CitiFinancial, the bank's consumer finance arm, employs about 1,000 at its headquarters in downtown Baltimore.

In addition, the company employs 2,400 at its credit-card processing center in Hagerstown. The rest of Citigroup's Maryland work force is spread among Smith Barney brokerage offices and in investment banking.

Citigroup, which earlier raised $7.5 billion from the Abu Dhabi Investment Authority to boost its capital, said it had raised an additional $12.5 billion from a number of investors, including the Singapore Government Investment Corp. and Citigroup's former chairman and chief executive, Sanford I. Weill. Citigroup will also offer public investors about $2 billion of newly issued debt securities, a portion of which will be convertible into stock.

At the same time, Merrill Lynch announced it had issued $6.6 billion in preferred stock to the Kuwait Investment Authority, the Korean Investment Corp., Mizhuo Financial Group, a Japanese bank and other investors, including the New Jersey pension fund and a Saudi investment fund. That is in addition to the $4.4 billion it raised in December from Temasek Holdings of Singapore.

Citigroup, which has a large consumer lending business, sounded some warning bells yesterday that the U.S. economy was turning. The bank reported sharp upticks in losses stemming from souring auto, home and credit card loans, with problems coming from the same areas being hit by real estate.

Two-thirds of the credit card losses, for example, occurred in just five states - California, Florida, Illinois, Arizona and Michigan - that have been among those hit hardest by the housing downturn. Gary L. Crittenden, the company's chief financial officer, acknowledged the bank's losses appeared to be accelerating month after month.

The banks' need for additional financing suggests that housing-related problems will persist. Citigroup executives expect house prices around the country will fall, on average, another 6.5 percent to 7 percent.

Yesterday's fourth-quarter results sent the company's stock tumbling 7.3 percent, to $26.94. It has now fallen about 50 percent in the past year.
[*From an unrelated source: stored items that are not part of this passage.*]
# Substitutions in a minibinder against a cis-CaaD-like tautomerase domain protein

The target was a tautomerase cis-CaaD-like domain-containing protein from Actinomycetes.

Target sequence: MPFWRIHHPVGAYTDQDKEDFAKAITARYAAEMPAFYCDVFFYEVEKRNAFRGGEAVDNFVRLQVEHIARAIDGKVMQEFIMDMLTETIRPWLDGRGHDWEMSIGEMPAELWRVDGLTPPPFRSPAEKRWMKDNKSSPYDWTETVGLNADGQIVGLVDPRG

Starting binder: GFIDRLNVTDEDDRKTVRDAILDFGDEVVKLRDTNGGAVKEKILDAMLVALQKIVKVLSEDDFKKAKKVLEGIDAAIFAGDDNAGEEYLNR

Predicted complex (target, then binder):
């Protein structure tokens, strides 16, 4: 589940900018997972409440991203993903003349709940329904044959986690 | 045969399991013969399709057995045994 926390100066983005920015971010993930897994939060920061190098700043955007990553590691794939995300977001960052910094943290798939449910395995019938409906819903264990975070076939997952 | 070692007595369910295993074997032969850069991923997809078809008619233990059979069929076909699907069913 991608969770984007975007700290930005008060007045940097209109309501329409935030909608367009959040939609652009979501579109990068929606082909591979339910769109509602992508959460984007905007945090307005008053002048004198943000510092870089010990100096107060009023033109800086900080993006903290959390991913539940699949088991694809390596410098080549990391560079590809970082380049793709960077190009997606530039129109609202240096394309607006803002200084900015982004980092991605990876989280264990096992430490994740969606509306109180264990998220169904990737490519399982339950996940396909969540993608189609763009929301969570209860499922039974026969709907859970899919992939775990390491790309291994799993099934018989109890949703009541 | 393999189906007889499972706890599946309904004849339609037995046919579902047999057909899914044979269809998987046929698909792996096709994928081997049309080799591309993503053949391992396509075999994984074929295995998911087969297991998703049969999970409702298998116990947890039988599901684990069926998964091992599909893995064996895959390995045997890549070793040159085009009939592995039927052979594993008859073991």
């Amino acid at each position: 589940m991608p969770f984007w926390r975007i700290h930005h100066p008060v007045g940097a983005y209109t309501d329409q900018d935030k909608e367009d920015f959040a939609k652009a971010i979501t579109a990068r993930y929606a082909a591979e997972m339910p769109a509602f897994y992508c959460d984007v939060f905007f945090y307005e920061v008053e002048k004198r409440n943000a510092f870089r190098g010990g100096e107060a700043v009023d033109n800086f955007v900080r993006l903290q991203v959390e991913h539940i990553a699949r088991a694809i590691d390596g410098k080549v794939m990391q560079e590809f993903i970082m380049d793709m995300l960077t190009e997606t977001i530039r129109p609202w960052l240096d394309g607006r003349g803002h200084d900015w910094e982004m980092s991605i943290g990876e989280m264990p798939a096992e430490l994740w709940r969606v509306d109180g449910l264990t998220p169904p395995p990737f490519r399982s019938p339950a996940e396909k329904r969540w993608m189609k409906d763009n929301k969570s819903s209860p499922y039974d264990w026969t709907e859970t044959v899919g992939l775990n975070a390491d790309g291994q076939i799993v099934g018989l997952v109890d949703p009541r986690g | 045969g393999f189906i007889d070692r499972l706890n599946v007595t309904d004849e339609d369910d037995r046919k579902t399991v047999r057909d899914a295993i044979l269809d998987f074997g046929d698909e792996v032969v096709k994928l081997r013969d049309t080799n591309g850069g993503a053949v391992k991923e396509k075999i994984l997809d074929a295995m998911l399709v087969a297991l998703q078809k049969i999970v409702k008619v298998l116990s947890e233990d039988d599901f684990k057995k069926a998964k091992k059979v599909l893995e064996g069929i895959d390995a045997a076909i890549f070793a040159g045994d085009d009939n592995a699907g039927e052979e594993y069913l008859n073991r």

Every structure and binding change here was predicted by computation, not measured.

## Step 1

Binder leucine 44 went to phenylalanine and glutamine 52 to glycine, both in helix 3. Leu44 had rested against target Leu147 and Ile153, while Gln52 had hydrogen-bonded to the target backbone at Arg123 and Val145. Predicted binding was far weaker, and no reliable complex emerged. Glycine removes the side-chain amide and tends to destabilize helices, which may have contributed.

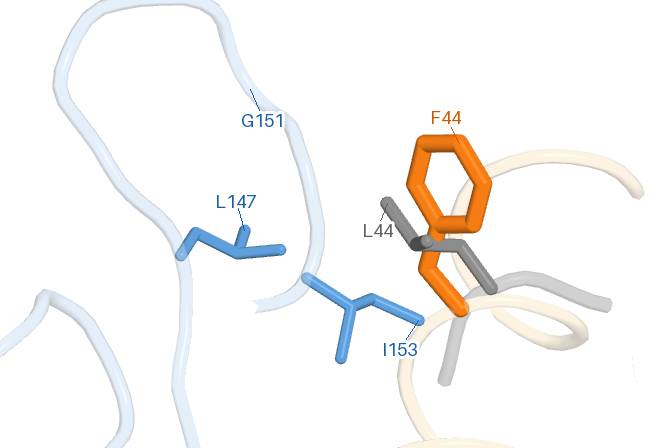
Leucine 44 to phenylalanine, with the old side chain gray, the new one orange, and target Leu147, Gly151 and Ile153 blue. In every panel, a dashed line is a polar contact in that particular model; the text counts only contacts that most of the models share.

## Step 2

The write-downs did not assuage fears in the market that more bad news was coming. "I think the financials will continue to need to raise more money," said Barry L. Ritholtz, chief executive of Fusion IQ, a quantitative research and asset management firm.

The fear is that financial institutions will continue to take large write-downs as bad loans mount, while consumers, facing higher energy costs, falling house prices and a bleak outlook for job growth, will rein in spending even more than they already have.

Citigroup set aside $4.1 billion for future bad loans, and Crittenden said the bank is tightening lending standards as credit card defaults increase, a move that could make it harder for consumers to continue the spending that has helped fuel growth in recent years.

Sun reporter Paul Adams contributed to this article.